INPUT:
────

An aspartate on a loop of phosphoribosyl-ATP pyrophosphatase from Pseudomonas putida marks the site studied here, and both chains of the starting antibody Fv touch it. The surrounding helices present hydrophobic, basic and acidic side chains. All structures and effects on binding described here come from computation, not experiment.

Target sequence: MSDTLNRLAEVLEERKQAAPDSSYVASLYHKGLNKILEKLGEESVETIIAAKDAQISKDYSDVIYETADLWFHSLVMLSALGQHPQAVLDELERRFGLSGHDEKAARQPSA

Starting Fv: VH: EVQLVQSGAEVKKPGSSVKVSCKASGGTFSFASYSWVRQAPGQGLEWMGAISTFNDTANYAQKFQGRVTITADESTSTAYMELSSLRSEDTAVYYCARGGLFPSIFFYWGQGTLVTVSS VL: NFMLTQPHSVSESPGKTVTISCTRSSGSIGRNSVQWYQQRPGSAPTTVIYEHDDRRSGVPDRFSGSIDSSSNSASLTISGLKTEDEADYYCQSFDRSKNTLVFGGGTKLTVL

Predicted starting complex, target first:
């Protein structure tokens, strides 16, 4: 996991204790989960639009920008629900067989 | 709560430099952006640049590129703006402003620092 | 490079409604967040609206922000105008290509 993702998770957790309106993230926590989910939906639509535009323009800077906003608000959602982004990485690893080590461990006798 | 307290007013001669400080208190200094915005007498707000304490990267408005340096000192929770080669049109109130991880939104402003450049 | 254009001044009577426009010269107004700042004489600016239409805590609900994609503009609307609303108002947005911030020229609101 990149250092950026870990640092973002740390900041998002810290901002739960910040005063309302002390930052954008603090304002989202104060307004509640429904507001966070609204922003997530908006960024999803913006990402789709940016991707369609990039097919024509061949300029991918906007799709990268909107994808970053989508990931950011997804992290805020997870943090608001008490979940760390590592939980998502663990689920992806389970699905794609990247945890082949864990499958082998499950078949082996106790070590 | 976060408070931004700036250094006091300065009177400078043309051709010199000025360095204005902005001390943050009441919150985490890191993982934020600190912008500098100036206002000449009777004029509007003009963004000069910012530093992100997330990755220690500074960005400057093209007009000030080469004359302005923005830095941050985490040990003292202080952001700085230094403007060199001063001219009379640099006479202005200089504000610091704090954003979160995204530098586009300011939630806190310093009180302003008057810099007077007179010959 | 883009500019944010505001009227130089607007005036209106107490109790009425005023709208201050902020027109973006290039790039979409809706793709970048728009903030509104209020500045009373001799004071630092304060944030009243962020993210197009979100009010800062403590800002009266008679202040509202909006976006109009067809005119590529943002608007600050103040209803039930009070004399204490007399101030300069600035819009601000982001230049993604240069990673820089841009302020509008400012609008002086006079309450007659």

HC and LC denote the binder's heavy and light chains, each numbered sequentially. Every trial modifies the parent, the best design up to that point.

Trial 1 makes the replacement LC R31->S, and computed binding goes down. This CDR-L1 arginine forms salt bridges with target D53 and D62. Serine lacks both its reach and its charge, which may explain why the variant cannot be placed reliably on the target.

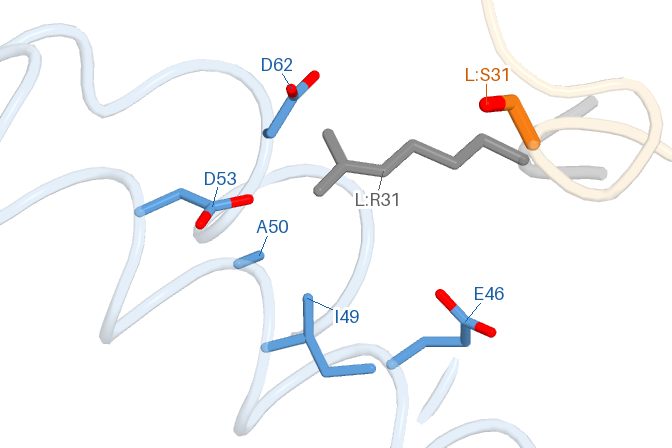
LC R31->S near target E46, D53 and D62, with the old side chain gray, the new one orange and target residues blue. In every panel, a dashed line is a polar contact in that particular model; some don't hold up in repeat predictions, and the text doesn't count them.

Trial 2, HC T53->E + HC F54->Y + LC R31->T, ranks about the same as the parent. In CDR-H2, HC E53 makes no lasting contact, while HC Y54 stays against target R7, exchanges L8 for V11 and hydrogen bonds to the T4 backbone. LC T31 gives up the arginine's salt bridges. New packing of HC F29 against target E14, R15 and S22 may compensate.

────

EXERCISE REQUIREMENTS:
Quote the entries in full. Any image among them is to be omitted from the copy.

ANSWER TO THE EXERCISE:
An aspartate on a loop of phosphoribosyl-ATP pyrophosphatase from Pseudomonas putida marks the site studied here, and both chains of the starting antibody Fv touch it. The surrounding helices present hydrophobic, basic and acidic side chains. All structures and effects on binding described here come from computation, not experiment.

Target sequence: MSDTLNRLAEVLEERKQAAPDSSYVASLYHKGLNKILEKLGEESVETIIAAKDAQISKDYSDVIYETADLWFHSLVMLSALGQHPQAVLDELERRFGLSGHDEKAARQPSA

Starting Fv: VH: EVQLVQSGAEVKKPGSSVKVSCKASGGTFSFASYSWVRQAPGQGLEWMGAISTFNDTANYAQKFQGRVTITADESTSTAYMELSSLRSEDTAVYYCARGGLFPSIFFYWGQGTLVTVSS VL: NFMLTQPHSVSESPGKTVTISCTRSSGSIGRNSVQWYQQRPGSAPTTVIYEHDDRRSGVPDRFSGSIDSSSNSASLTISGLKTEDEADYYCQSFDRSKNTLVFGGGTKLTVL

Predicted starting complex, target first:
């Protein structure tokens, strides 16, 4: 996991204790989960639009920008629900067989 | 709560430099952006640049590129703006402003620092 | 490079409604967040609206922000105008290509 993702998770957790309106993230926590989910939906639509535009323009800077906003608000959602982004990485690893080590461990006798 | 307290007013001669400080208190200094915005007498707000304490990267408005340096000192929770080669049109109130991880939104402003450049 | 254009001044009577426009010269107004700042004489600016239409805590609900994609503009609307609303108002947005911030020229609101 990149250092950026870990640092973002740390900041998002810290901002739960910040005063309302002390930052954008603090304002989202104060307004509640429904507001966070609204922003997530908006960024999803913006990402789709940016991707369609990039097919024509061949300029991918906007799709990268909107994808970053989508990931950011997804992290805020997870943090608001008490979940760390590592939980998502663990689920992806389970699905794609990247945890082949864990499958082998499950078949082996106790070590 | 976060408070931004700036250094006091300065009177400078043309051709010199000025360095204005902005001390943050009441919150985490890191993982934020600190912008500098100036206002000449009777004029509007003009963004000069910012530093992100997330990755220690500074960005400057093209007009000030080469004359302005923005830095941050985490040990003292202080952001700085230094403007060199001063001219009379640099006479202005200089504000610091704090954003979160995204530098586009300011939630806190310093009180302003008057810099007077007179010959 | 883009500019944010505001009227130089607007005036209106107490109790009425005023709208201050902020027109973006290039790039979409809706793709970048728009903030509104209020500045009373001799004071630092304060944030009243962020993210197009979100009010800062403590800002009266008679202040509202909006976006109009067809005119590529943002608007600050103040209803039930009070004399204490007399101030300069600035819009601000982001230049993604240069990673820089841009302020509008400012609008002086006079309450007659």

HC and LC denote the binder's heavy and light chains, each numbered sequentially. Every trial modifies the parent, the best design up to that point.

Trial 1 makes the replacement LC R31->S, and computed binding goes down. This CDR-L1 arginine forms salt bridges with target D53 and D62. Serine lacks both its reach and its charge, which may explain why the variant cannot be placed reliably on the target.

LC R31->S near target E46, D53 and D62, with the old side chain gray, the new one orange and target residues blue. In every panel, a dashed line is a polar contact in that particular model; some don't hold up in repeat predictions, and the text doesn't count them.

Trial 2, HC T53->E + HC F54->Y + LC R31->T, ranks about the same as the parent. In CDR-H2, HC E53 makes no lasting contact, while HC Y54 stays against target R7, exchanges L8 for V11 and hydrogen bonds to the T4 backbone. LC T31 gives up the arginine's salt bridges. New packing of HC F29 against target E14, R15 and S22 may compensate.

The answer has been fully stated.